SOURCE DATA ->

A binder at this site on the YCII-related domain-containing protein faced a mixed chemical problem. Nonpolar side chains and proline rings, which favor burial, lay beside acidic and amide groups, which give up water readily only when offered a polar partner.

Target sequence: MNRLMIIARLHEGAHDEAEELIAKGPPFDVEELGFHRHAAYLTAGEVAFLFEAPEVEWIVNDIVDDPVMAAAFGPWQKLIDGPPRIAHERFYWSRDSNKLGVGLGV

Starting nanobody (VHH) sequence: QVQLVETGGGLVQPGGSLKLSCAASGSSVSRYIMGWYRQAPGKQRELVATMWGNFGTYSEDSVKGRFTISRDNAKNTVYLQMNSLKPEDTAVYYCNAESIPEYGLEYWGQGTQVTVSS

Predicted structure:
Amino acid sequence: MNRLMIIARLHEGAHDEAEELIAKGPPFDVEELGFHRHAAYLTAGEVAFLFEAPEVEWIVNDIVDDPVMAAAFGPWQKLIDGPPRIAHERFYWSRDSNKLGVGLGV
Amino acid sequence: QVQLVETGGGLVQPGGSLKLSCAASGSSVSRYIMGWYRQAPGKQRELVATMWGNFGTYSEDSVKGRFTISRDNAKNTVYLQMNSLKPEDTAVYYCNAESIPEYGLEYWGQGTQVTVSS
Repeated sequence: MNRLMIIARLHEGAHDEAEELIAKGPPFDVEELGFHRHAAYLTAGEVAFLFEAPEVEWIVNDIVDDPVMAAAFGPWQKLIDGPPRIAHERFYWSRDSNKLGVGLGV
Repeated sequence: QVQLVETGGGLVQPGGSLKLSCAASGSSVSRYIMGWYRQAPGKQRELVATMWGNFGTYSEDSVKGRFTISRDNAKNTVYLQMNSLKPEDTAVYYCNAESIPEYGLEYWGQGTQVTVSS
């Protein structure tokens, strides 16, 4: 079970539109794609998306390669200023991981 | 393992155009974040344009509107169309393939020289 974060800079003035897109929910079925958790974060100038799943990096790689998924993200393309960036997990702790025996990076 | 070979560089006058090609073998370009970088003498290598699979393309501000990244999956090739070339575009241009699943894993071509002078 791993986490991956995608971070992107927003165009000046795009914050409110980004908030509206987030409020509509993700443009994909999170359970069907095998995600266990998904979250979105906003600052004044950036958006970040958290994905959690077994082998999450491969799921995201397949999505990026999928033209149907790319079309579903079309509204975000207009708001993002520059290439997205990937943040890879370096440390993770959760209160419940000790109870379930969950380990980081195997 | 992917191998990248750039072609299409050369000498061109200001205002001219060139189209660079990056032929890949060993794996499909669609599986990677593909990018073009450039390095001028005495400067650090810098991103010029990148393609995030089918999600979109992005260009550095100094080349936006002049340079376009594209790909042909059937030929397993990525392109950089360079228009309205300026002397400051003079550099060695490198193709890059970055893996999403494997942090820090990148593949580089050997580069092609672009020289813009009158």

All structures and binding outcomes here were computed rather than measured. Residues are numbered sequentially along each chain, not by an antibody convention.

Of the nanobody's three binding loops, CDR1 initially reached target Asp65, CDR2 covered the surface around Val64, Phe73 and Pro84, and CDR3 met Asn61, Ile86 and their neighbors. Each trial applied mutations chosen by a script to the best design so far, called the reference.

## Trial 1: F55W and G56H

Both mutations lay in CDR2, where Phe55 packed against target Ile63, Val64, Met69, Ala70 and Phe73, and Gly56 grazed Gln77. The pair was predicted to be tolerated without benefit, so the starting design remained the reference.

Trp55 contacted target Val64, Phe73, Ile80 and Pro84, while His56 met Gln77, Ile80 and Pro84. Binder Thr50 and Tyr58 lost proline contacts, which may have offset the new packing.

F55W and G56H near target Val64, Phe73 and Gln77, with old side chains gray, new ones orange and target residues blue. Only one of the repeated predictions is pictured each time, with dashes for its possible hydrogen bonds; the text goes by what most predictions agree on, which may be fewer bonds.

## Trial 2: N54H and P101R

TASK ->
Take every line above that includes "design" and list it.

REPLY ->
Of the nanobody's three binding loops, CDR1 initially reached target Asp65, CDR2 covered the surface around Val64, Phe73 and Pro84, and CDR3 met Asn61, Ile86 and their neighbors. Each trial applied mutations chosen by a script to the best design so far, called the reference.
Both mutations lay in CDR2, where Phe55 packed against target Ile63, Val64, Met69, Ala70 and Phe73, and Gly56 grazed Gln77. The pair was predicted to be tolerated without benefit, so the starting design remained the reference.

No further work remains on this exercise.